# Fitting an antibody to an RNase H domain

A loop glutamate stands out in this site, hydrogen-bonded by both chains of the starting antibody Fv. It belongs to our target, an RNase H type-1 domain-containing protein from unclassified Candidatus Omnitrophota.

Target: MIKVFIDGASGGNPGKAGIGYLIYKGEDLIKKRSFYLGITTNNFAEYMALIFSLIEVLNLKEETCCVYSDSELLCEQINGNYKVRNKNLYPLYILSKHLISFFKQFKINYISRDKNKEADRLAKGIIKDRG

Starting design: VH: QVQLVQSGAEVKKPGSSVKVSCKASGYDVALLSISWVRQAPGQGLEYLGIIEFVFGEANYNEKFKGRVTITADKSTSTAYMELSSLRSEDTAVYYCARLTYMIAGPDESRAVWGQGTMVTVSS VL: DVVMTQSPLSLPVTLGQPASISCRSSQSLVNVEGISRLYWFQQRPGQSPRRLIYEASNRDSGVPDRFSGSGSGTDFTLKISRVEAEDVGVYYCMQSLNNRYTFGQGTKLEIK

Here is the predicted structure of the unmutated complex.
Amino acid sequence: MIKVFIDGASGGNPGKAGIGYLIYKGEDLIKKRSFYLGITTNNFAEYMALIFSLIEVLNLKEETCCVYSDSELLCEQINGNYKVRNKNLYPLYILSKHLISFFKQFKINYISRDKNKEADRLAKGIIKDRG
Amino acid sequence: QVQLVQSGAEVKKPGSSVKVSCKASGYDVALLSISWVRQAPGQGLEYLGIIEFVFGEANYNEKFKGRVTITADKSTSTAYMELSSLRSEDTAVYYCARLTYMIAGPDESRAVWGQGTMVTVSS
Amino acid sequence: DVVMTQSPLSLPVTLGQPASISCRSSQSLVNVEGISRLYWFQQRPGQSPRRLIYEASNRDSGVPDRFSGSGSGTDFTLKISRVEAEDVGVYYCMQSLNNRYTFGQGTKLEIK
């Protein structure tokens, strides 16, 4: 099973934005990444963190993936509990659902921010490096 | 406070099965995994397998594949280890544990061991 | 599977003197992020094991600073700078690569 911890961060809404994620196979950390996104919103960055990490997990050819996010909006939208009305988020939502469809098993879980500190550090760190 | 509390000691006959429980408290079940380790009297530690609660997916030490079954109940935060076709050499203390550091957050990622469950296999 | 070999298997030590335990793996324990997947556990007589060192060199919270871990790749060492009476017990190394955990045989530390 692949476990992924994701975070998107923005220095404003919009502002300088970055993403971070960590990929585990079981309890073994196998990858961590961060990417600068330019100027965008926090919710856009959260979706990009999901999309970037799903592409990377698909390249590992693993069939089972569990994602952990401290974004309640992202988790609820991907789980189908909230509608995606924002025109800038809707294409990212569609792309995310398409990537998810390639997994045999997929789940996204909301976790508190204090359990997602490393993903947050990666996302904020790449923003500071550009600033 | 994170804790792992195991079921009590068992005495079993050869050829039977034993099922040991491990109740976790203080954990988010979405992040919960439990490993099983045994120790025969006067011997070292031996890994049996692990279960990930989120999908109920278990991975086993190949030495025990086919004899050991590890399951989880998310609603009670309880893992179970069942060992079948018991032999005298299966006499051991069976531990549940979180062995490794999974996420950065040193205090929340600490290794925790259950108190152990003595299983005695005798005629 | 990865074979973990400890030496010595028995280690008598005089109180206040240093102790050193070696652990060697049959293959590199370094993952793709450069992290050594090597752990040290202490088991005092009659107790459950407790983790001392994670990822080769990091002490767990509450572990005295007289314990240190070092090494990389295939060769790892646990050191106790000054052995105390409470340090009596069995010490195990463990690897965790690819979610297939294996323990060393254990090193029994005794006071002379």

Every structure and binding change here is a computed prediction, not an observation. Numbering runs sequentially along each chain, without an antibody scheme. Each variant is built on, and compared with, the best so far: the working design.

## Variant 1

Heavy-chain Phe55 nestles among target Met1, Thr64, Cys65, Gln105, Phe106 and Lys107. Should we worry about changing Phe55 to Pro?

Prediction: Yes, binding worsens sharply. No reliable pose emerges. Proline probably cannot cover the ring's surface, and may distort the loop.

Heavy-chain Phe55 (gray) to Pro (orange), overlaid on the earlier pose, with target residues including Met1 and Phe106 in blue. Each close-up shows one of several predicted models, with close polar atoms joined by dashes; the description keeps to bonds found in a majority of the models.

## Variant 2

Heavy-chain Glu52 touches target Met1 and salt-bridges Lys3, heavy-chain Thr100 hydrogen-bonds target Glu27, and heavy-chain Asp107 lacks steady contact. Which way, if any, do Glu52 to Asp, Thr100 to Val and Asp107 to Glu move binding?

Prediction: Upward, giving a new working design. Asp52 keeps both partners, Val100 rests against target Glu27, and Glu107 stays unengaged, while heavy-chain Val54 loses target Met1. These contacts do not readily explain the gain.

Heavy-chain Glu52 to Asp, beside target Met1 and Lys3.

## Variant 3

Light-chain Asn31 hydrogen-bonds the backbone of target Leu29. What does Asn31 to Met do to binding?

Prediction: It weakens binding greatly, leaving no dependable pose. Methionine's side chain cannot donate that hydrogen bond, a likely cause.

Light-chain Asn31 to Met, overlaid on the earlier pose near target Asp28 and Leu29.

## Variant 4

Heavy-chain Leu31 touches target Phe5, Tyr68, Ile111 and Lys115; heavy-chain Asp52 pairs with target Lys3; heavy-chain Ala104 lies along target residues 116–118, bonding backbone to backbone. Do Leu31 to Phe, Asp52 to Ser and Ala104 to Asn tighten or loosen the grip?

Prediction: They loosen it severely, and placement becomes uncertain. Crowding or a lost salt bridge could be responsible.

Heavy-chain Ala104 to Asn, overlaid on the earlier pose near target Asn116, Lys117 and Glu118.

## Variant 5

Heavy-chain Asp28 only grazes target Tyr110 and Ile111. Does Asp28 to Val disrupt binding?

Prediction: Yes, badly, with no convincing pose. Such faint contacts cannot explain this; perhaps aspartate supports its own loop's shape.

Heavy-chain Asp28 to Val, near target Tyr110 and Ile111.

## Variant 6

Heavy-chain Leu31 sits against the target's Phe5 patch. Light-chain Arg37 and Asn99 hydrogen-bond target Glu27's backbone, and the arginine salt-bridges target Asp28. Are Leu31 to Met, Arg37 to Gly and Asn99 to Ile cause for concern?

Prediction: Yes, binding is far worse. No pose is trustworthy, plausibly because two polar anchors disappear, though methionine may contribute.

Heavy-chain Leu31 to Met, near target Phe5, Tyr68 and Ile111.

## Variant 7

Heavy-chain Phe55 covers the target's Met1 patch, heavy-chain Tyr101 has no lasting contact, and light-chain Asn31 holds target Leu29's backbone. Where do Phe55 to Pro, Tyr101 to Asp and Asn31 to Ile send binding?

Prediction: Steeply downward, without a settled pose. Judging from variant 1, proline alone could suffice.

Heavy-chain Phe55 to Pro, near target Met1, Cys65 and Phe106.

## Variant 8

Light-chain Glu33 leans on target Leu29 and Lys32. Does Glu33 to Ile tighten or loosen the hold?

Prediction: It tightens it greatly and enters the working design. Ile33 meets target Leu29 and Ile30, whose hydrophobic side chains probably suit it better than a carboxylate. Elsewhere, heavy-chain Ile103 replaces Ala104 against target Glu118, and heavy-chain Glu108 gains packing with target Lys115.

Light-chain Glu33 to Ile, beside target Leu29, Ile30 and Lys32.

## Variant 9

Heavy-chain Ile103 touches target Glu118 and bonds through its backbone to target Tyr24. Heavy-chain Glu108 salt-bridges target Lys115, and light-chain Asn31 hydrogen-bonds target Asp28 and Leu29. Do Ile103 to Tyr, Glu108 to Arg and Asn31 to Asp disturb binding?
+ + + + +
Prompt: Working through the records, copy each line in which the word "near" appears.

Reply:
Light-chain Asn31 to Met, overlaid on the earlier pose near target Asp28 and Leu29.
Heavy-chain Ala104 to Asn, overlaid on the earlier pose near target Asn116, Lys117 and Glu118.
Heavy-chain Asp28 to Val, near target Tyr110 and Ile111.
Heavy-chain Leu31 to Met, near target Phe5, Tyr68 and Ile111.
Heavy-chain Phe55 to Pro, near target Met1, Cys65 and Phe106.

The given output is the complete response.